• [Task details]: Where a line holds the word "compared", copy that line from the data below.

-=-=-

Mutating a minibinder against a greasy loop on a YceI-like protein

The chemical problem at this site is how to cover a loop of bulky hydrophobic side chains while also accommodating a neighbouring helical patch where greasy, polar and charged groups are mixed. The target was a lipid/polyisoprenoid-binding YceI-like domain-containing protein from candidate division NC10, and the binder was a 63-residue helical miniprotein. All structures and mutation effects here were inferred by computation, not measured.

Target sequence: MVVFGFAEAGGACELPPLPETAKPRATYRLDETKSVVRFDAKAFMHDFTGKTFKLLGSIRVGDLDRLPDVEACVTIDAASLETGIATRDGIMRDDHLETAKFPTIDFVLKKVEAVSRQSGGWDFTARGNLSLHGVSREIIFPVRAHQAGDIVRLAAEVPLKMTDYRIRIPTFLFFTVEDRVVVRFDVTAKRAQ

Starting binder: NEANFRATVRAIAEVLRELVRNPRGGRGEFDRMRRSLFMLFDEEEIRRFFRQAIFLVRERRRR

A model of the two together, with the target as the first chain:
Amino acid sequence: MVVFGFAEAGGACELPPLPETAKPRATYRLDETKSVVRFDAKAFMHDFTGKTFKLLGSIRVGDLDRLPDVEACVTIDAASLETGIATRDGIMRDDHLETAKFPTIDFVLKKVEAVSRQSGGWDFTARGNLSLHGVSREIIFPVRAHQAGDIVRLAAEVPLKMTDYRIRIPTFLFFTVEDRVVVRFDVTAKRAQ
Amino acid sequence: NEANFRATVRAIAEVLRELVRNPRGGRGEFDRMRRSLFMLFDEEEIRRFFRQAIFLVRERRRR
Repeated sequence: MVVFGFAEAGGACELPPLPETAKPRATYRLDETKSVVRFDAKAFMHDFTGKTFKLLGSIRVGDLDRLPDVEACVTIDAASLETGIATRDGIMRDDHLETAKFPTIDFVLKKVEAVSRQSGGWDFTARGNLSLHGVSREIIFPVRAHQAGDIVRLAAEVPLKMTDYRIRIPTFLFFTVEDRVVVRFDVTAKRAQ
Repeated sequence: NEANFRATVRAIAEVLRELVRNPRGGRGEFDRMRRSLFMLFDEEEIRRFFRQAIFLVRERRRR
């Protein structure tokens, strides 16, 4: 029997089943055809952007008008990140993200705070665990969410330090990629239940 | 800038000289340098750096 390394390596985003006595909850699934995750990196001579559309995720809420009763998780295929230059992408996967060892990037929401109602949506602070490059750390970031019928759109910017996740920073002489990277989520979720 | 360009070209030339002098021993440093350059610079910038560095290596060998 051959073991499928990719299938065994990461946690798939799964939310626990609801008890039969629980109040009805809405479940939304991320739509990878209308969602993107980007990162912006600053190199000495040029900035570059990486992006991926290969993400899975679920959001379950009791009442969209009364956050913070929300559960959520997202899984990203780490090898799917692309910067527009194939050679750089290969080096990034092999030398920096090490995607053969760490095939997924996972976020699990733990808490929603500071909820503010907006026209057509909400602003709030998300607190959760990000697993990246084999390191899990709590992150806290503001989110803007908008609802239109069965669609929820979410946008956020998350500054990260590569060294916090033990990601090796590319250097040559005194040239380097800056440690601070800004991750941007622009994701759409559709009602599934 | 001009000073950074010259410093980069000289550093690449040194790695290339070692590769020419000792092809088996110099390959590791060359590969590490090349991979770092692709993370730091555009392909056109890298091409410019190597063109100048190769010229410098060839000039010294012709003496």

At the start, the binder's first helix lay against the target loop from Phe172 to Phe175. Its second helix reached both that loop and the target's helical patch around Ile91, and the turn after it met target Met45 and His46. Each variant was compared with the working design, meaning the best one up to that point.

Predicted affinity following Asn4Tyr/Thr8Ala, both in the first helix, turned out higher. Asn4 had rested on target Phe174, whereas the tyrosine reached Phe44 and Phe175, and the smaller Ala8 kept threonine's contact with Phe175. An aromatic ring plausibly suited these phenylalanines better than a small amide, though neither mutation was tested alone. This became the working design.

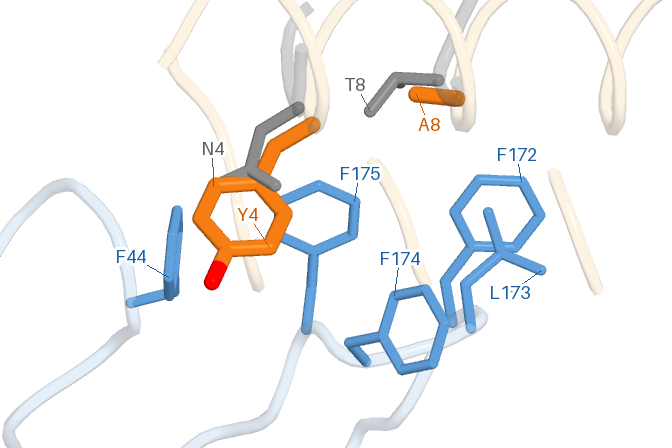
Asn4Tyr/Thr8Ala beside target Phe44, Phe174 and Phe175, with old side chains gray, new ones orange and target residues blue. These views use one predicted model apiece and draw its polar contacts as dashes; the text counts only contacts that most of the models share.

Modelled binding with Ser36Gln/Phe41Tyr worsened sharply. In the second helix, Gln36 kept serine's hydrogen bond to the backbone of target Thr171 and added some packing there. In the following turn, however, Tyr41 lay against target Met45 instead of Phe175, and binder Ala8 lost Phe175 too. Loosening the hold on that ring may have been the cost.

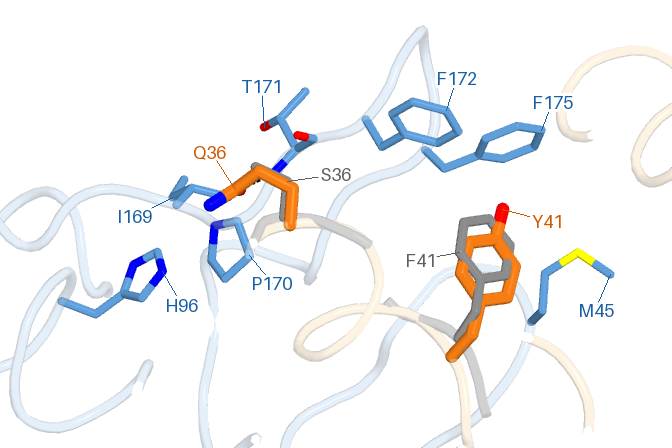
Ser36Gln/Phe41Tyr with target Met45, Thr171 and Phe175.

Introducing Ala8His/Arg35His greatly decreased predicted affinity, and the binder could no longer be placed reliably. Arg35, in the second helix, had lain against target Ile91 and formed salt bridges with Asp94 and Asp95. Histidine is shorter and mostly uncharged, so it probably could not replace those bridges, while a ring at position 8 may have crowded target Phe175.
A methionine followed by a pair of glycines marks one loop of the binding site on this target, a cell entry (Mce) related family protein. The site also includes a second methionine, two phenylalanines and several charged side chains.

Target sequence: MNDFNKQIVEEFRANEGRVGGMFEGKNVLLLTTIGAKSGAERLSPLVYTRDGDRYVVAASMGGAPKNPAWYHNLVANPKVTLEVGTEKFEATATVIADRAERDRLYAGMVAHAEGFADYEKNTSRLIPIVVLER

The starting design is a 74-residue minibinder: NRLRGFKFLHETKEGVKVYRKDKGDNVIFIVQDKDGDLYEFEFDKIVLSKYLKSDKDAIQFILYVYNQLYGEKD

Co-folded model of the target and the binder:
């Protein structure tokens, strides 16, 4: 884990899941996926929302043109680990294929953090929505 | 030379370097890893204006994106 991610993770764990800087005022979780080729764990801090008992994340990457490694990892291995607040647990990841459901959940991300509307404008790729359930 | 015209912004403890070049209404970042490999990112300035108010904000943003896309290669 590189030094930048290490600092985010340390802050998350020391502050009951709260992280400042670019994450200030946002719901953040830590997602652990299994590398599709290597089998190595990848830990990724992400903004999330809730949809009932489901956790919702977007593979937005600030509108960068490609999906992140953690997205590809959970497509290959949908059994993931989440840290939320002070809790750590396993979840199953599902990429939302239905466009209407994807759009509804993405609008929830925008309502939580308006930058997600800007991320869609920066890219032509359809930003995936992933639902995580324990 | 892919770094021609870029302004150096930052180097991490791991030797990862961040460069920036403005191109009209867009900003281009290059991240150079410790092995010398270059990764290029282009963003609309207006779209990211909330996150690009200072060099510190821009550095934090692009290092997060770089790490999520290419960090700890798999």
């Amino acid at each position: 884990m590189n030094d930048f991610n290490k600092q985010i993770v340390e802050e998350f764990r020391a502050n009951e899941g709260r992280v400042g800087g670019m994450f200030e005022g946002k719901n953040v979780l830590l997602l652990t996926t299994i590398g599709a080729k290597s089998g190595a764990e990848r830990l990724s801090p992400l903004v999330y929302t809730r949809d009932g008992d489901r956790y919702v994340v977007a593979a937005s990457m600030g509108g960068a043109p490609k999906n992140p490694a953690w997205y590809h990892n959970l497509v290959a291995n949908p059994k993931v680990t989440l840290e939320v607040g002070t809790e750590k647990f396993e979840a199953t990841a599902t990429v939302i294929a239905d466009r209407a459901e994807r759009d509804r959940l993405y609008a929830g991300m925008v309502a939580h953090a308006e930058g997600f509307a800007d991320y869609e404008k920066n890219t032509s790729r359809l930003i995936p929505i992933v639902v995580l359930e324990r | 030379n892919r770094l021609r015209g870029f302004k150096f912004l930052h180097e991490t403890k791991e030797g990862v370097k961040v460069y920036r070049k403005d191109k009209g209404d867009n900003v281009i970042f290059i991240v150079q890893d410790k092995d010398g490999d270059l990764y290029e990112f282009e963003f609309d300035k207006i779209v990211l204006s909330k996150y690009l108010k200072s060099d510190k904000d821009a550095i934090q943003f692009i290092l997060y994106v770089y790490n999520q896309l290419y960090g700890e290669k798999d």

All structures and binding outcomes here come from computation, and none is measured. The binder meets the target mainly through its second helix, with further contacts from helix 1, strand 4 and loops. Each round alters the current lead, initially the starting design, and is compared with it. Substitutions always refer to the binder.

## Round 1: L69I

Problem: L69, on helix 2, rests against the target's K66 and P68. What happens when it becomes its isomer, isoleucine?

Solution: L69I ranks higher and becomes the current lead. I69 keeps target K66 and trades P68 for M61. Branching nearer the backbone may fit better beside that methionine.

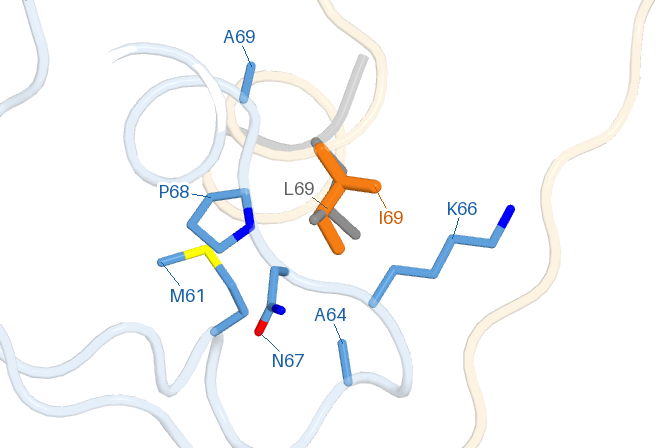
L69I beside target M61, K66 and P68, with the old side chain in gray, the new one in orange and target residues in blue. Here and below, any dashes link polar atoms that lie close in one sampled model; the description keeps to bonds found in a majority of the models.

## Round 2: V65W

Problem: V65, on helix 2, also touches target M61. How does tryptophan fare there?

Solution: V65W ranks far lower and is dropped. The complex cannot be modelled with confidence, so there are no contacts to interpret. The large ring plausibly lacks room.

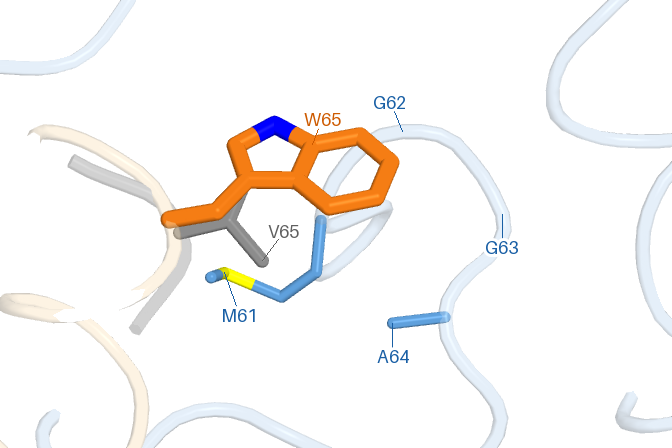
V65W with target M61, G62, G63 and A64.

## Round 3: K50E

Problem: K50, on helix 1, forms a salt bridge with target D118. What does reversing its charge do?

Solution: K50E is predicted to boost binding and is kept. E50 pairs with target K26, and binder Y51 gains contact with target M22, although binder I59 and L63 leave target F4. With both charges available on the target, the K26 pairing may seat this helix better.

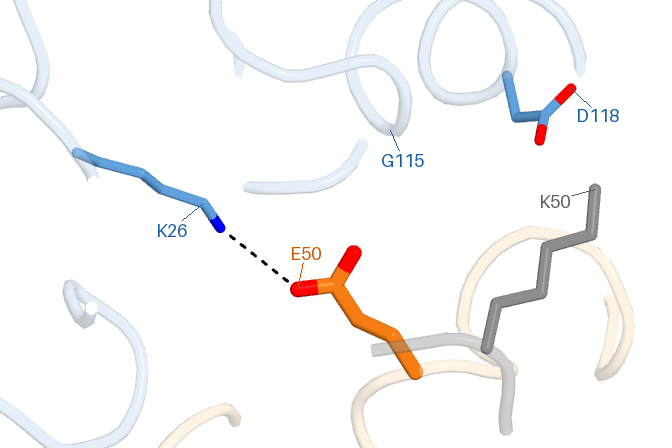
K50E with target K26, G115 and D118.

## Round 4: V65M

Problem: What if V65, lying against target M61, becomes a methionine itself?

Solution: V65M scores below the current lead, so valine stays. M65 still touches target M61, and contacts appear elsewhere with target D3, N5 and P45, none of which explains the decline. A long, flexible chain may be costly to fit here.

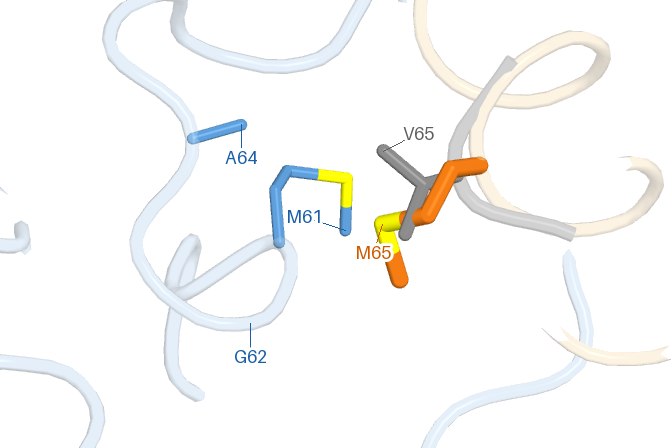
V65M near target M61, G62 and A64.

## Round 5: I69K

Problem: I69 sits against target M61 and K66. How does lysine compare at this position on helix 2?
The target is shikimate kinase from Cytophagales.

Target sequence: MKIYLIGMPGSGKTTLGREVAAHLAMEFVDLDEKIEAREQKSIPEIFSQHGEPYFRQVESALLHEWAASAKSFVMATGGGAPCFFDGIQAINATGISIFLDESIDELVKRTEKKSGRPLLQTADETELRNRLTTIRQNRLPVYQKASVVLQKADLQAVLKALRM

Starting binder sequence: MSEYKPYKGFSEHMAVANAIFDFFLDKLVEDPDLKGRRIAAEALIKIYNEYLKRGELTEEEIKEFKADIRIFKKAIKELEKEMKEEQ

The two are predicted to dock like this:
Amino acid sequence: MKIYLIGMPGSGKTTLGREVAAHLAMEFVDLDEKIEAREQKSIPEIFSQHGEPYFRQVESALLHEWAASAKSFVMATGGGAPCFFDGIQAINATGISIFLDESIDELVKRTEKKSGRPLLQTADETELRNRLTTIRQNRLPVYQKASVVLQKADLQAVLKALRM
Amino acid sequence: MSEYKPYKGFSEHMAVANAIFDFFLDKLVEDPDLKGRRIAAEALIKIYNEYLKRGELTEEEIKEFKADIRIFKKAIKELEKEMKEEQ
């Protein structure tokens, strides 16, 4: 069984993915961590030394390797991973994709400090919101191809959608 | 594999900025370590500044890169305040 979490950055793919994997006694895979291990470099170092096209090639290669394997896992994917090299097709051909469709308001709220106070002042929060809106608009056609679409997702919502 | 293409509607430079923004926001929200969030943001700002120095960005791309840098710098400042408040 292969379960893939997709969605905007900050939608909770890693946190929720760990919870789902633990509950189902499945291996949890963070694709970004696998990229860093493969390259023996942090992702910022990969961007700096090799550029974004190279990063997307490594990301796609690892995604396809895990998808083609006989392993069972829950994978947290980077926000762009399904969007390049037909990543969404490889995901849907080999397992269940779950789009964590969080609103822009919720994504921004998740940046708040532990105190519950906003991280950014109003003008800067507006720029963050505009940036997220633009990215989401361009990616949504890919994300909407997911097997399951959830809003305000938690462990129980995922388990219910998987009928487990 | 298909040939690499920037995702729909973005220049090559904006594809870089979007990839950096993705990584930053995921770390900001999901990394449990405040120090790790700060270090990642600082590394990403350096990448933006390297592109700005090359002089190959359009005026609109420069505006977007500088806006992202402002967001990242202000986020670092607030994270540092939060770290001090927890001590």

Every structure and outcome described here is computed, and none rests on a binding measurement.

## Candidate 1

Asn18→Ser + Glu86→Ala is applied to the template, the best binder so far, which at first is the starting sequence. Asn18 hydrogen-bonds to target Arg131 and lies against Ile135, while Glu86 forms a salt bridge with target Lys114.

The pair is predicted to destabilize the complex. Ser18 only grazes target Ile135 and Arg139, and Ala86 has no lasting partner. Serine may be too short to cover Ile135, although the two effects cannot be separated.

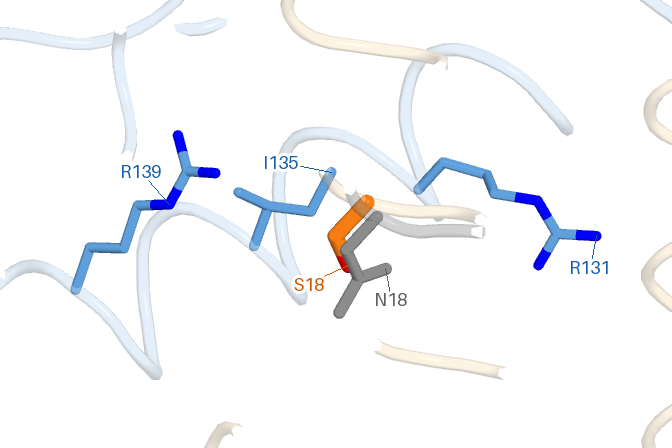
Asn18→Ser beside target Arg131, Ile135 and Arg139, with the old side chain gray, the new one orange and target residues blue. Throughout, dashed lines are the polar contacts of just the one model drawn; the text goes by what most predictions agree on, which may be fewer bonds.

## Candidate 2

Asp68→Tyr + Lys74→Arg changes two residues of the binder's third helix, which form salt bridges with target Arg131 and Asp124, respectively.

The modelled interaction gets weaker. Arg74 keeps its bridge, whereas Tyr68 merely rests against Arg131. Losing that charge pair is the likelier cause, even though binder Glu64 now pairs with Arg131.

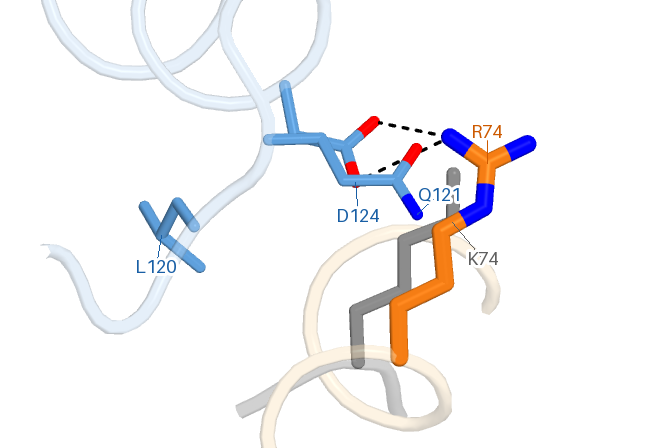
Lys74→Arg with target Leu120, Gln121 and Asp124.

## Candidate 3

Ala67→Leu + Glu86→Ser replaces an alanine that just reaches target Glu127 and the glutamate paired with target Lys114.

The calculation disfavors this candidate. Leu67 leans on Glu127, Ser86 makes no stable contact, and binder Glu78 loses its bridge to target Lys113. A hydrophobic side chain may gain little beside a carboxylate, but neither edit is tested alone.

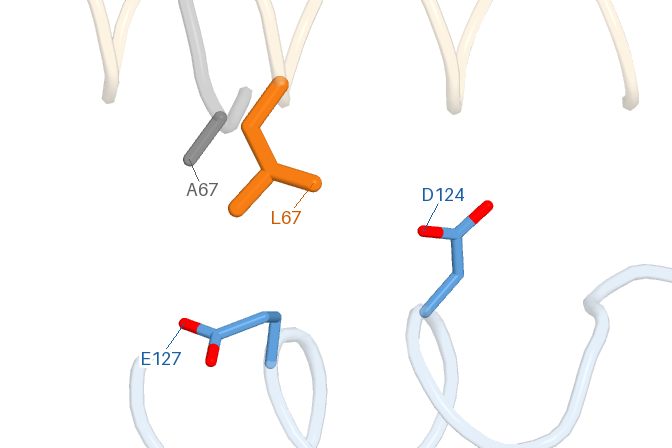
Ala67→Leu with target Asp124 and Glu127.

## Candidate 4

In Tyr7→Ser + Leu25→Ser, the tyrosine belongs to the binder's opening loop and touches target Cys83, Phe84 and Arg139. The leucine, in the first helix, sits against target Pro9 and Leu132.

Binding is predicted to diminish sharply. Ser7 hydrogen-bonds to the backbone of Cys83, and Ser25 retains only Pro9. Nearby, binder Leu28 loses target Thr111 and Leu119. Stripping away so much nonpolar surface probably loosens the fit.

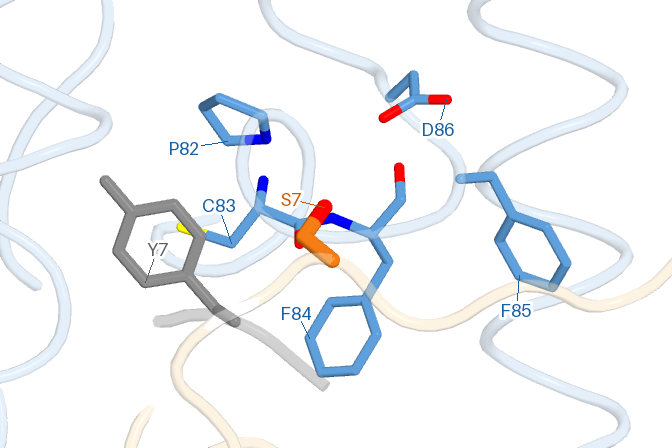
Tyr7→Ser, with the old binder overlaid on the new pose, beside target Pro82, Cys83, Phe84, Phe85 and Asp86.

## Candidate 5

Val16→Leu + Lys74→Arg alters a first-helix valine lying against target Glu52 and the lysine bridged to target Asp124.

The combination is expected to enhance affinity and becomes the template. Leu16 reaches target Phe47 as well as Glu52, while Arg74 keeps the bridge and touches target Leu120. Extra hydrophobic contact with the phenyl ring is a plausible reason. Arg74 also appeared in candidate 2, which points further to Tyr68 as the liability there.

-=-=-

• [Result below]:
At the start, the binder's first helix lay against the target loop from Phe172 to Phe175. Its second helix reached both that loop and the target's helical patch around Ile91, and the turn after it met target Met45 and His46. Each variant was compared with the working design, meaning the best one up to that point.
All structures and binding outcomes here come from computation, and none is measured. The binder meets the target mainly through its second helix, with further contacts from helix 1, strand 4 and loops. Each round alters the current lead, initially the starting design, and is compared with it. Substitutions always refer to the binder.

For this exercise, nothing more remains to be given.